WHAT TO PRODUCE
The answer must consist of every line in the data below that holds the word "worse".
(Beginning of INFORMATION SHOWN)
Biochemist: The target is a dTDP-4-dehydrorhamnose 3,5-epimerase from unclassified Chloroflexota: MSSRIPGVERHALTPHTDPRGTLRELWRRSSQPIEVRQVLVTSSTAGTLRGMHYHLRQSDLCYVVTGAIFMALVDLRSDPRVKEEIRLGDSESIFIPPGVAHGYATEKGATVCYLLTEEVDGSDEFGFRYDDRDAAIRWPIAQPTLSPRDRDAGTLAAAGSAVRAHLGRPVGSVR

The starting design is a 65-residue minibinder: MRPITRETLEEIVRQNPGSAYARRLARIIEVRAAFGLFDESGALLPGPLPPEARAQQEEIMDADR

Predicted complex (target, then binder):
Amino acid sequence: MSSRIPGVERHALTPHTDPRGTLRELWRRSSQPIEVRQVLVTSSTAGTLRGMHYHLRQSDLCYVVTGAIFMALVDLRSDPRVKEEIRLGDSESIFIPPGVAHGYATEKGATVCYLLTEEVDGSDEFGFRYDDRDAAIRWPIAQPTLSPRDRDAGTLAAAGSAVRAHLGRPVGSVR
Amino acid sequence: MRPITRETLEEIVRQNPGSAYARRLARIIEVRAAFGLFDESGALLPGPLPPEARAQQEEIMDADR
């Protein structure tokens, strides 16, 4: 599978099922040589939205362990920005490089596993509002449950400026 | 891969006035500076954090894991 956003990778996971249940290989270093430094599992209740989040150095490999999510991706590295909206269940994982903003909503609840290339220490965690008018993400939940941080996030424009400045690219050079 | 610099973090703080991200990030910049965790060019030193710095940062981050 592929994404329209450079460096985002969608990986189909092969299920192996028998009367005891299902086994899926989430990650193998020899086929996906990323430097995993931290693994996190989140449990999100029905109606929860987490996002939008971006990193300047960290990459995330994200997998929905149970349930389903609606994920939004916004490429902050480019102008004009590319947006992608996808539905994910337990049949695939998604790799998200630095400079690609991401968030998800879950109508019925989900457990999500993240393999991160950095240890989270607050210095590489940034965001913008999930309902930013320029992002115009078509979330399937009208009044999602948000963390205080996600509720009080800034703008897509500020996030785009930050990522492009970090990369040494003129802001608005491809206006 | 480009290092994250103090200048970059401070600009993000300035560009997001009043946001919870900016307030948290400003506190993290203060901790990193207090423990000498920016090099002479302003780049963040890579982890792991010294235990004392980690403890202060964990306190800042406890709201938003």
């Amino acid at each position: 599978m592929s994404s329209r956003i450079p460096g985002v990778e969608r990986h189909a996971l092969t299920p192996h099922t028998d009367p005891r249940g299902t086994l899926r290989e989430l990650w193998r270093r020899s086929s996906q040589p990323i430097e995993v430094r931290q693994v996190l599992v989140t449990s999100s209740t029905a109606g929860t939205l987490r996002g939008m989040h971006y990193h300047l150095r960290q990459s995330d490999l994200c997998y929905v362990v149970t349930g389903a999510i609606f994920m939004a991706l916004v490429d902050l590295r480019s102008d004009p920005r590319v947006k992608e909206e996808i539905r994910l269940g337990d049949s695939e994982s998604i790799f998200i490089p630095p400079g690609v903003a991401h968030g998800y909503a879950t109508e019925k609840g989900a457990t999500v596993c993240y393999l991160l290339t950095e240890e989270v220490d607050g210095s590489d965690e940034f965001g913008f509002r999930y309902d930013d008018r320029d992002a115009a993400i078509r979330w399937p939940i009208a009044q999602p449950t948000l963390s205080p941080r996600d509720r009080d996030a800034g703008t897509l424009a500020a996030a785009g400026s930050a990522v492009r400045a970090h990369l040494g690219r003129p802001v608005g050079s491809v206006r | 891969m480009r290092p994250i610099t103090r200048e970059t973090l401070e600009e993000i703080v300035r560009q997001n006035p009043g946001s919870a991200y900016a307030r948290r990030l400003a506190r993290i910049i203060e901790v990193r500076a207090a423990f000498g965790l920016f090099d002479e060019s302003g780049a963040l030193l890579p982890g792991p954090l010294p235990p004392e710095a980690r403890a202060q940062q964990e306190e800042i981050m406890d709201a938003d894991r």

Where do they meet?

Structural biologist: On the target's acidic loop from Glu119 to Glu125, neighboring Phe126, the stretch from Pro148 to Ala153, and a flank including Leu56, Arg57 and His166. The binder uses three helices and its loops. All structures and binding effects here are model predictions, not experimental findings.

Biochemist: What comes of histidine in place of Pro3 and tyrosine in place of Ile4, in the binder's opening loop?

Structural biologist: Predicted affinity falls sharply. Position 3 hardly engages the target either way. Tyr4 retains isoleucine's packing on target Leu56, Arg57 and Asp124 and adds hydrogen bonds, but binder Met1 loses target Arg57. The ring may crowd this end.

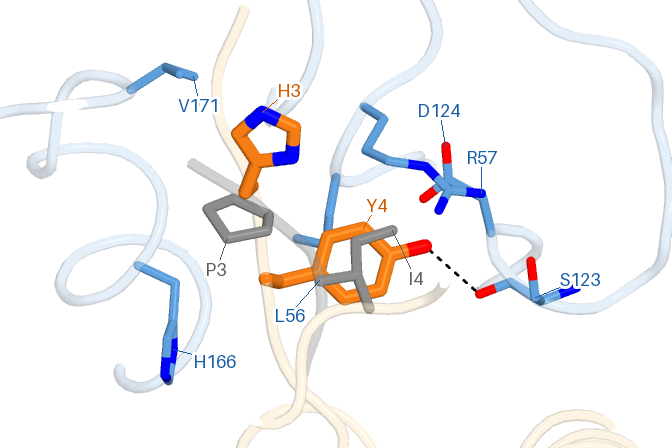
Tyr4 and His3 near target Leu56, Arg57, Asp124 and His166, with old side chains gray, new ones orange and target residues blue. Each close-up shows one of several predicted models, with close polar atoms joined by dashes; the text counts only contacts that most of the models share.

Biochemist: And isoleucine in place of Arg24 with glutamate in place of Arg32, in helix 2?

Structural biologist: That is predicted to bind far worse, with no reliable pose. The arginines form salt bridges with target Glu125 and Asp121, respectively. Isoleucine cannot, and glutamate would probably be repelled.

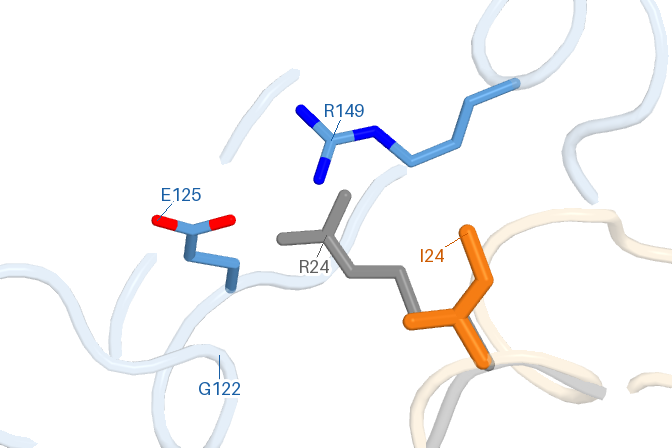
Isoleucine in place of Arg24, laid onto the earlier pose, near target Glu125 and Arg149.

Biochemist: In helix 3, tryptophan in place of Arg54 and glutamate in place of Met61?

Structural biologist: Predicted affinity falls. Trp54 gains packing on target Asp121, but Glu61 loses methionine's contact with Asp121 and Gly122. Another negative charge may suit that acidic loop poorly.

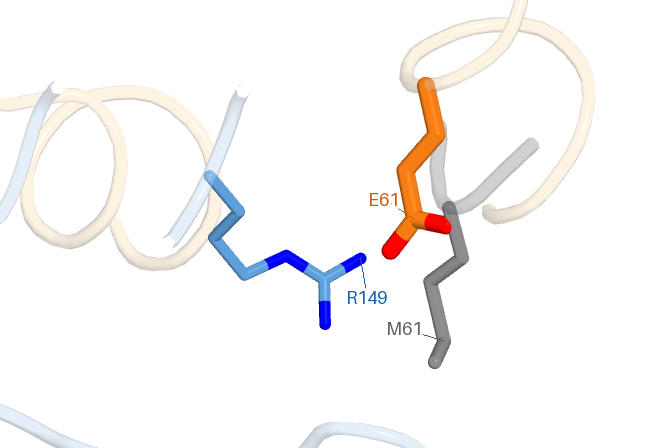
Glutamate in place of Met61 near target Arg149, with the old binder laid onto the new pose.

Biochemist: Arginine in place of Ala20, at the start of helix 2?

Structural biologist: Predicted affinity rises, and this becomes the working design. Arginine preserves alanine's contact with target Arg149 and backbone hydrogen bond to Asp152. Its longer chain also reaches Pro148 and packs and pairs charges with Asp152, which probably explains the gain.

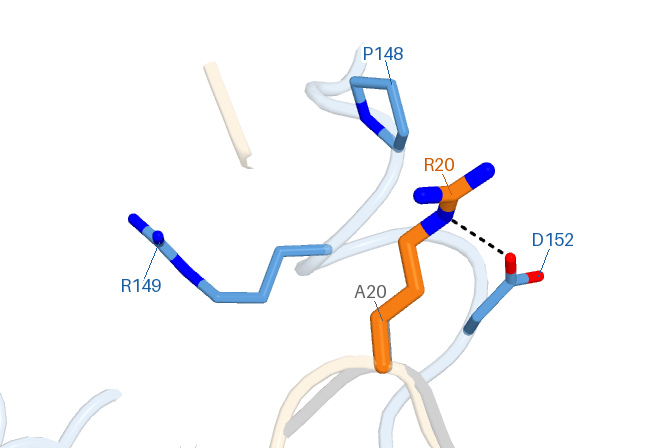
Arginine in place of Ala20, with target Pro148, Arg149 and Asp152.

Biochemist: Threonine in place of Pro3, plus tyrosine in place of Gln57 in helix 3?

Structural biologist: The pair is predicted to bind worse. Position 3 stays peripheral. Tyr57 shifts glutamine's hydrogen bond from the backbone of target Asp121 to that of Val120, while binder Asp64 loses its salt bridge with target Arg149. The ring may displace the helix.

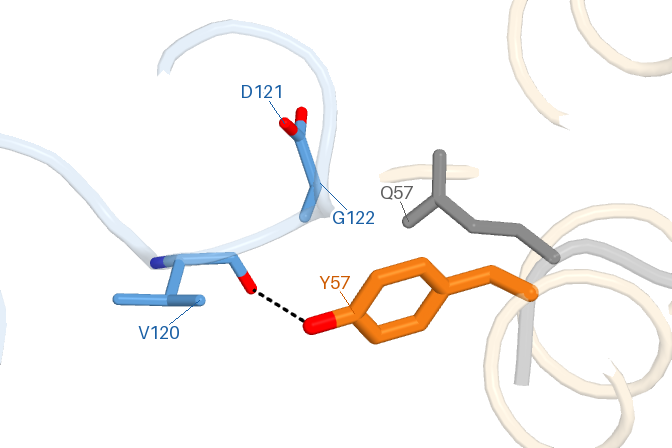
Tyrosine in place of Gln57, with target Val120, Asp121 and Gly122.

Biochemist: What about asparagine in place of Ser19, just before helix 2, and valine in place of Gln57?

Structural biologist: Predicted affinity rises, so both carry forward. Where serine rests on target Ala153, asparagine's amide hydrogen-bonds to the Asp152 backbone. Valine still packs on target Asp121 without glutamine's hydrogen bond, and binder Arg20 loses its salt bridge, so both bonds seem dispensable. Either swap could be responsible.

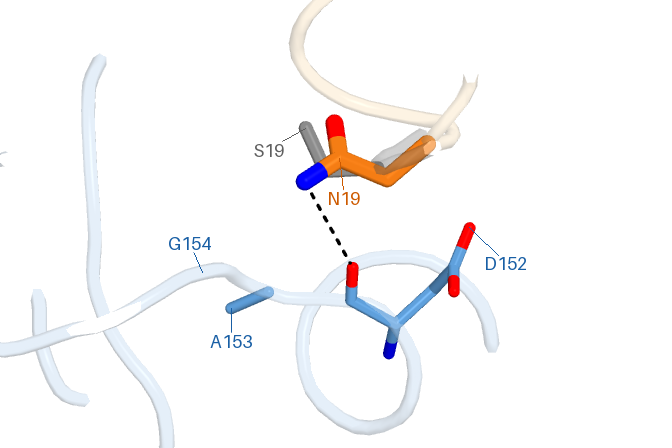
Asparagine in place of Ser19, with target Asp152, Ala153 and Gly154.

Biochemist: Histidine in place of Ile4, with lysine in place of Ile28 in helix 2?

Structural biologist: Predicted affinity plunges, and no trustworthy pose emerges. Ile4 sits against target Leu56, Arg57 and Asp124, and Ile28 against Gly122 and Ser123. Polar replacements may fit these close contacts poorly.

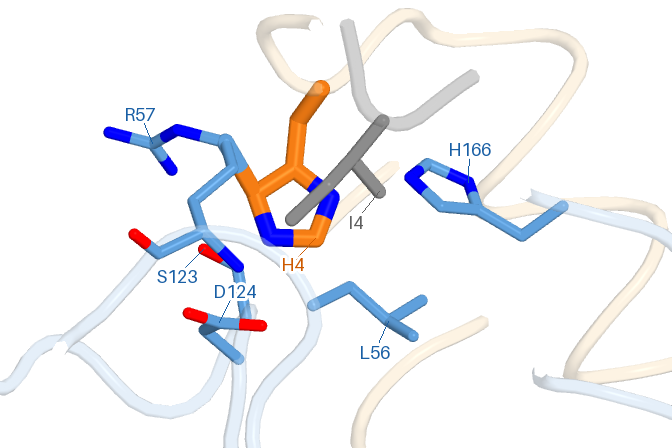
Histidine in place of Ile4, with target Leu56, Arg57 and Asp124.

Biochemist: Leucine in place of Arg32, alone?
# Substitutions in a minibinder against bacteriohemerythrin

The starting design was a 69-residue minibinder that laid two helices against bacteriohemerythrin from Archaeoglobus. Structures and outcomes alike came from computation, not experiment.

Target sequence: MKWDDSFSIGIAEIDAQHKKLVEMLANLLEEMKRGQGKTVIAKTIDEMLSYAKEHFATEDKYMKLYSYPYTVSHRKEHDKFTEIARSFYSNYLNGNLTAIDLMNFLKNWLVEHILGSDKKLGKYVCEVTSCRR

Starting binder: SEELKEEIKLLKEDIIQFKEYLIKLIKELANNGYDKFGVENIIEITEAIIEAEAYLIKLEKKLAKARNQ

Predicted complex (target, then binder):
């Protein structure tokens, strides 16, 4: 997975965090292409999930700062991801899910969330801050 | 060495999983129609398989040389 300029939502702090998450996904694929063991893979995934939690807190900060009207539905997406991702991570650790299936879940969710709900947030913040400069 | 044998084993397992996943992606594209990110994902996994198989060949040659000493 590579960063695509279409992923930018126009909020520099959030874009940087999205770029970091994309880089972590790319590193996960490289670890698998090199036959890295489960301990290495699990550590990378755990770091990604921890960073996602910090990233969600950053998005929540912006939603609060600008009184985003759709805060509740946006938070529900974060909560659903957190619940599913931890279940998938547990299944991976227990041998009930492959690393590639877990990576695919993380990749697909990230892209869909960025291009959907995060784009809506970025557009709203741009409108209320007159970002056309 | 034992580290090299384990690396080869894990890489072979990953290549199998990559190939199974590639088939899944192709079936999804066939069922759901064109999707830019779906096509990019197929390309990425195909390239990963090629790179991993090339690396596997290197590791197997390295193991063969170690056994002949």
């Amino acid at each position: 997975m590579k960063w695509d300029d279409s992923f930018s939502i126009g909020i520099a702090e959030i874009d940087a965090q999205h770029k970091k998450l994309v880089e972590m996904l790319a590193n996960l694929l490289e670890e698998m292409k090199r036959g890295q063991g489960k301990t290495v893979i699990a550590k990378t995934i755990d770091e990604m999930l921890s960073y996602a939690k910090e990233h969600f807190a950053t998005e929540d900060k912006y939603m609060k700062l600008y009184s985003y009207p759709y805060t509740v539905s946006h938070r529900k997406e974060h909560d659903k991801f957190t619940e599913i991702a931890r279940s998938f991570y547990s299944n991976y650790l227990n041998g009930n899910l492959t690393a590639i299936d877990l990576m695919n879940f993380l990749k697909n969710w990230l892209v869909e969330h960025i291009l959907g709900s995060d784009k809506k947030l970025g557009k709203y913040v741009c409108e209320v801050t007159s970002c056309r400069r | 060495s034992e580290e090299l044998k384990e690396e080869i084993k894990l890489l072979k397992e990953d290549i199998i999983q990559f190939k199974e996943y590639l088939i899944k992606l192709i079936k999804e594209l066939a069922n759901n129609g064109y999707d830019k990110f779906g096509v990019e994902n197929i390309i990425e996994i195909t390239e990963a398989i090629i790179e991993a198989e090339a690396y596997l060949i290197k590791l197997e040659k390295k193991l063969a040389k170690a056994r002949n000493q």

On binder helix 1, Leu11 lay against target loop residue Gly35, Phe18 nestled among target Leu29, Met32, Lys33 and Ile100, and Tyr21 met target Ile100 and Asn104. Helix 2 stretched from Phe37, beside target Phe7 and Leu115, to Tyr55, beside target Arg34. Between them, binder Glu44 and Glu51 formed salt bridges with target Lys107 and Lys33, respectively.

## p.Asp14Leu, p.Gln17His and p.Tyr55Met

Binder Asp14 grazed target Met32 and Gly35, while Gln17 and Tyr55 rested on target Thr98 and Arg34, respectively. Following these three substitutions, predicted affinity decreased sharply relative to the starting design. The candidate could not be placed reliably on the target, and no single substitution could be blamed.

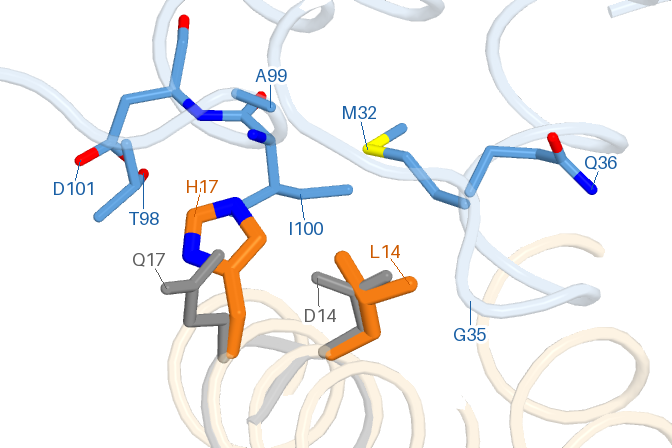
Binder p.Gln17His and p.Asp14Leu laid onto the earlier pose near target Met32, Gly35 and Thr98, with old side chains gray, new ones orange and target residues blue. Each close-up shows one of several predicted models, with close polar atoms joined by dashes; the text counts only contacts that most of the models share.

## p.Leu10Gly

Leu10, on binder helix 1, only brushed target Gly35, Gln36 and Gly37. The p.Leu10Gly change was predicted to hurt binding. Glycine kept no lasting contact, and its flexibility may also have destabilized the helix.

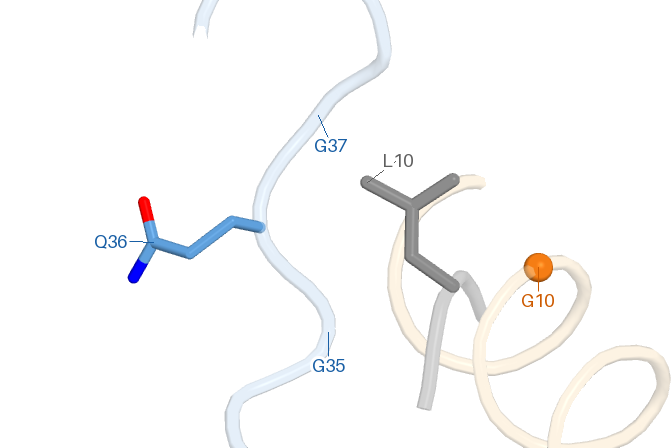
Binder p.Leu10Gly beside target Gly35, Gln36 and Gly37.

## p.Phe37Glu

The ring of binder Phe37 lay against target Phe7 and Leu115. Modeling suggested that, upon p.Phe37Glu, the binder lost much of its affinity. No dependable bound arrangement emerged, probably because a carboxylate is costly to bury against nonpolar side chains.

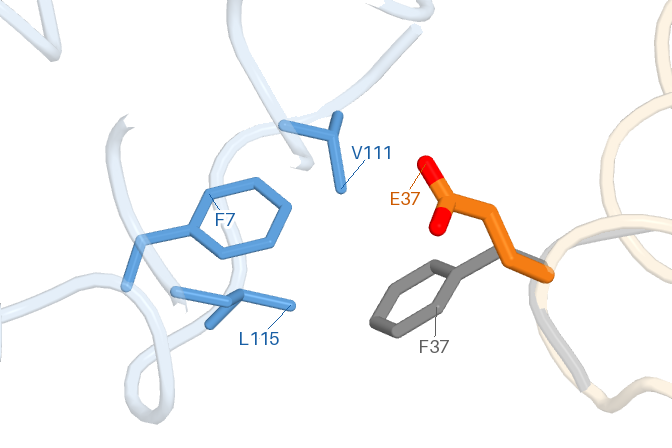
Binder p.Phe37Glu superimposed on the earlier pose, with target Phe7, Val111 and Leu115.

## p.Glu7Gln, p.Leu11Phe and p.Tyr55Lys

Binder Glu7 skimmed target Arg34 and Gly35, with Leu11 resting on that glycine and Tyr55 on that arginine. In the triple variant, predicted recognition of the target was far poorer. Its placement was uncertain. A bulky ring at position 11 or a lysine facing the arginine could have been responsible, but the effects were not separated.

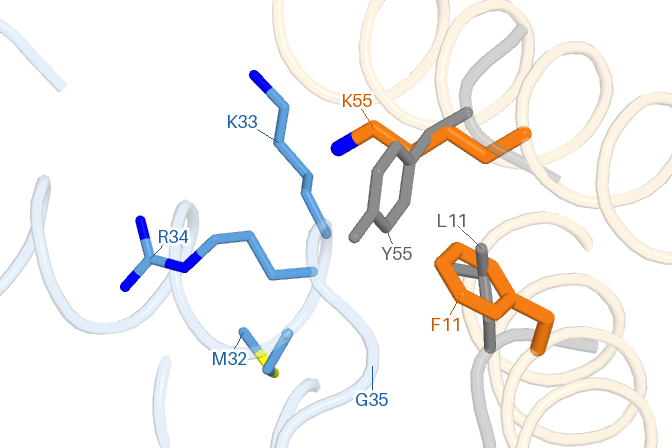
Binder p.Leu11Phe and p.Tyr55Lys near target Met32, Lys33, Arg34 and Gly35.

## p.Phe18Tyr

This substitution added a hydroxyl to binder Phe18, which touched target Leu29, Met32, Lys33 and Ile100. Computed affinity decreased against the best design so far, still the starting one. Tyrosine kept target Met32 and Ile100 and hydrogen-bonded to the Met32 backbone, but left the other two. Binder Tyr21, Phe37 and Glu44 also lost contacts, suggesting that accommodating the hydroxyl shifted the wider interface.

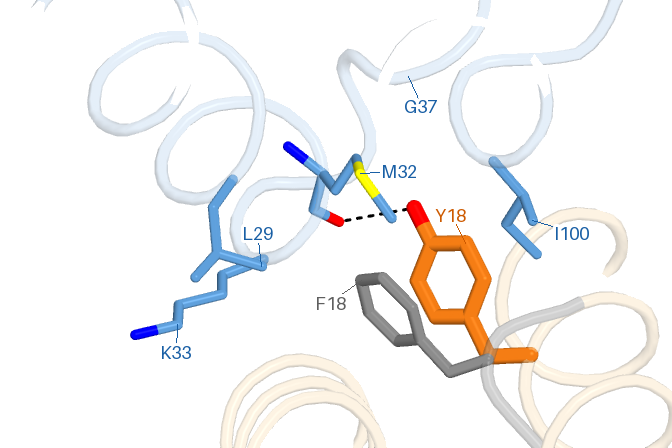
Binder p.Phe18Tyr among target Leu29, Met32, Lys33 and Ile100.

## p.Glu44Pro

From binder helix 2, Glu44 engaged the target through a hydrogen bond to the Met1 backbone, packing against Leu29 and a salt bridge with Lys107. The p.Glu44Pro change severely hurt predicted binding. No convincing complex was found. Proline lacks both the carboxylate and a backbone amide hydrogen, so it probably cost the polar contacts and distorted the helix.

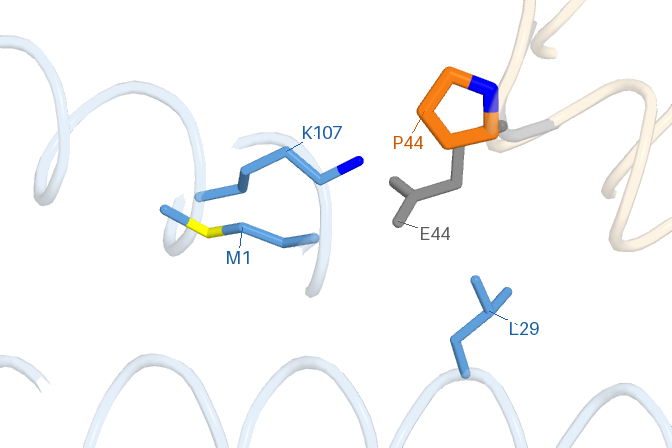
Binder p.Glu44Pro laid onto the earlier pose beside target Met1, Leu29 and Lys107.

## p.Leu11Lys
(End of INFORMATION SHOWN)
REPLY
Structural biologist: That is predicted to bind far worse, with no reliable pose. The arginines form salt bridges with target Glu125 and Asp121, respectively. Isoleucine cannot, and glutamate would probably be repelled.
Structural biologist: The pair is predicted to bind worse. Position 3 stays peripheral. Tyr57 shifts glutamine's hydrogen bond from the backbone of target Asp121 to that of Val120, while binder Asp64 loses its salt bridge with target Arg149. The ring may displace the helix.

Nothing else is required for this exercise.